-- Task item --
If a line appears in the data below, it must appear in your answer exactly as given.

[Data records]

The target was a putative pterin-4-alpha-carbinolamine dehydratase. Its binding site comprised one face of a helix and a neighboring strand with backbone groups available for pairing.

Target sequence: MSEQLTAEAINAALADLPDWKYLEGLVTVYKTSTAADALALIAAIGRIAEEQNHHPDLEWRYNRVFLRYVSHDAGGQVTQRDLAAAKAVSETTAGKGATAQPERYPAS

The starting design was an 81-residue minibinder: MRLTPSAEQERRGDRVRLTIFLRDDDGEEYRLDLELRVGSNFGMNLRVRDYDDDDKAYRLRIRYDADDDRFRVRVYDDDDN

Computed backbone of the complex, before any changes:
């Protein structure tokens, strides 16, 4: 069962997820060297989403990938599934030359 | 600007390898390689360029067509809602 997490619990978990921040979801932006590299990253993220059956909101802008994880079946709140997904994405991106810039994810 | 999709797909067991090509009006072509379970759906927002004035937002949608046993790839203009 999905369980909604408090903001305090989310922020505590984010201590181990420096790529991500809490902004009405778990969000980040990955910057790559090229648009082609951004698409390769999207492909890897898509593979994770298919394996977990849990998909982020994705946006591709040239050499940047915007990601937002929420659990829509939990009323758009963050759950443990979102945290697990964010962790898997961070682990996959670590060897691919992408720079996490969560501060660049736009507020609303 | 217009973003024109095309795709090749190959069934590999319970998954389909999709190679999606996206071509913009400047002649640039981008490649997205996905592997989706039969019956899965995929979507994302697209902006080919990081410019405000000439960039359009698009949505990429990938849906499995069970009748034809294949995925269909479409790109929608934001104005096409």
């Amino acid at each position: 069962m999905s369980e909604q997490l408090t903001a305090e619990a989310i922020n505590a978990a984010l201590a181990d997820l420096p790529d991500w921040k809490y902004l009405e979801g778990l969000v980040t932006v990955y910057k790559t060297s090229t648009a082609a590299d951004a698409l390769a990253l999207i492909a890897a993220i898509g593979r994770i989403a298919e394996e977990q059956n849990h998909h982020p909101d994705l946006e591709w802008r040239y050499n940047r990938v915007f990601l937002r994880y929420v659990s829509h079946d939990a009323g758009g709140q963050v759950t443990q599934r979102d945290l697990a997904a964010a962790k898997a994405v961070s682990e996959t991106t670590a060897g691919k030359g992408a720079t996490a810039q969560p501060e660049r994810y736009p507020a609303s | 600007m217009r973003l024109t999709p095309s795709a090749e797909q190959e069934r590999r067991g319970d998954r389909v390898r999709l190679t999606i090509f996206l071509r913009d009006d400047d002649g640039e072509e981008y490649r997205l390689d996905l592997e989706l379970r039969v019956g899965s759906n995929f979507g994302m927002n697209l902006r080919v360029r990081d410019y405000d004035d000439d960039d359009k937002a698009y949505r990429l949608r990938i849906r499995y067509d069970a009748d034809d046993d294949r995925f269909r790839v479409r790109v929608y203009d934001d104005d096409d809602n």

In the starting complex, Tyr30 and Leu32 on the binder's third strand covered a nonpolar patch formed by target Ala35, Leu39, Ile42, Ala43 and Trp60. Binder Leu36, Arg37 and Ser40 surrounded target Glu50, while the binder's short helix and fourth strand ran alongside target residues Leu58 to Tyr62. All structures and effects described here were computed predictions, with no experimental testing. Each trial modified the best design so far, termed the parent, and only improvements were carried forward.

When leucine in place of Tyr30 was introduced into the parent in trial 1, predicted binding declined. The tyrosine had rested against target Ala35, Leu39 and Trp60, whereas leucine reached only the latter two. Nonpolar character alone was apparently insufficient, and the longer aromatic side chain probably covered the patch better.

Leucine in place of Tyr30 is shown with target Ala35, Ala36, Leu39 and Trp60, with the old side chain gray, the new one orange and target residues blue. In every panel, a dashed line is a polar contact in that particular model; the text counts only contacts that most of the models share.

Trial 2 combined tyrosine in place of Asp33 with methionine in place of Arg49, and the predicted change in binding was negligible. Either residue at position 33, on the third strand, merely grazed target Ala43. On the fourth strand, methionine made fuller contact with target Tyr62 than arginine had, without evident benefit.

-- Finished exercise --
The target was a putative pterin-4-alpha-carbinolamine dehydratase. Its binding site comprised one face of a helix and a neighboring strand with backbone groups available for pairing.

Target sequence: MSEQLTAEAINAALADLPDWKYLEGLVTVYKTSTAADALALIAAIGRIAEEQNHHPDLEWRYNRVFLRYVSHDAGGQVTQRDLAAAKAVSETTAGKGATAQPERYPAS

The starting design was an 81-residue minibinder: MRLTPSAEQERRGDRVRLTIFLRDDDGEEYRLDLELRVGSNFGMNLRVRDYDDDDKAYRLRIRYDADDDRFRVRVYDDDDN

Computed backbone of the complex, before any changes:
């Protein structure tokens, strides 16, 4: 069962997820060297989403990938599934030359 | 600007390898390689360029067509809602 997490619990978990921040979801932006590299990253993220059956909101802008994880079946709140997904994405991106810039994810 | 999709797909067991090509009006072509379970759906927002004035937002949608046993790839203009 999905369980909604408090903001305090989310922020505590984010201590181990420096790529991500809490902004009405778990969000980040990955910057790559090229648009082609951004698409390769999207492909890897898509593979994770298919394996977990849990998909982020994705946006591709040239050499940047915007990601937002929420659990829509939990009323758009963050759950443990979102945290697990964010962790898997961070682990996959670590060897691919992408720079996490969560501060660049736009507020609303 | 217009973003024109095309795709090749190959069934590999319970998954389909999709190679999606996206071509913009400047002649640039981008490649997205996905592997989706039969019956899965995929979507994302697209902006080919990081410019405000000439960039359009698009949505990429990938849906499995069970009748034809294949995925269909479409790109929608934001104005096409």
């Amino acid at each position: 069962m999905s369980e909604q997490l408090t903001a305090e619990a989310i922020n505590a978990a984010l201590a181990d997820l420096p790529d991500w921040k809490y902004l009405e979801g778990l969000v980040t932006v990955y910057k790559t060297s090229t648009a082609a590299d951004a698409l390769a990253l999207i492909a890897a993220i898509g593979r994770i989403a298919e394996e977990q059956n849990h998909h982020p909101d994705l946006e591709w802008r040239y050499n940047r990938v915007f990601l937002r994880y929420v659990s829509h079946d939990a009323g758009g709140q963050v759950t443990q599934r979102d945290l697990a997904a964010a962790k898997a994405v961070s682990e996959t991106t670590a060897g691919k030359g992408a720079t996490a810039q969560p501060e660049r994810y736009p507020a609303s | 600007m217009r973003l024109t999709p095309s795709a090749e797909q190959e069934r590999r067991g319970d998954r389909v390898r999709l190679t999606i090509f996206l071509r913009d009006d400047d002649g640039e072509e981008y490649r997205l390689d996905l592997e989706l379970r039969v019956g899965s759906n995929f979507g994302m927002n697209l902006r080919v360029r990081d410019y405000d004035d000439d960039d359009k937002a698009y949505r990429l949608r990938i849906r499995y067509d069970a009748d034809d046993d294949r995925f269909r790839v479409r790109v929608y203009d934001d104005d096409d809602n």

In the starting complex, Tyr30 and Leu32 on the binder's third strand covered a nonpolar patch formed by target Ala35, Leu39, Ile42, Ala43 and Trp60. Binder Leu36, Arg37 and Ser40 surrounded target Glu50, while the binder's short helix and fourth strand ran alongside target residues Leu58 to Tyr62. All structures and effects described here were computed predictions, with no experimental testing. Each trial modified the best design so far, termed the parent, and only improvements were carried forward.

When leucine in place of Tyr30 was introduced into the parent in trial 1, predicted binding declined. The tyrosine had rested against target Ala35, Leu39 and Trp60, whereas leucine reached only the latter two. Nonpolar character alone was apparently insufficient, and the longer aromatic side chain probably covered the patch better.

Leucine in place of Tyr30 is shown with target Ala35, Ala36, Leu39 and Trp60, with the old side chain gray, the new one orange and target residues blue. In every panel, a dashed line is a polar contact in that particular model; the text counts only contacts that most of the models share.

Trial 2 combined tyrosine in place of Asp33 with methionine in place of Arg49, and the predicted change in binding was negligible. Either residue at position 33, on the third strand, merely grazed target Ala43. On the fourth strand, methionine made fuller contact with target Tyr62 than arginine had, without evident benefit.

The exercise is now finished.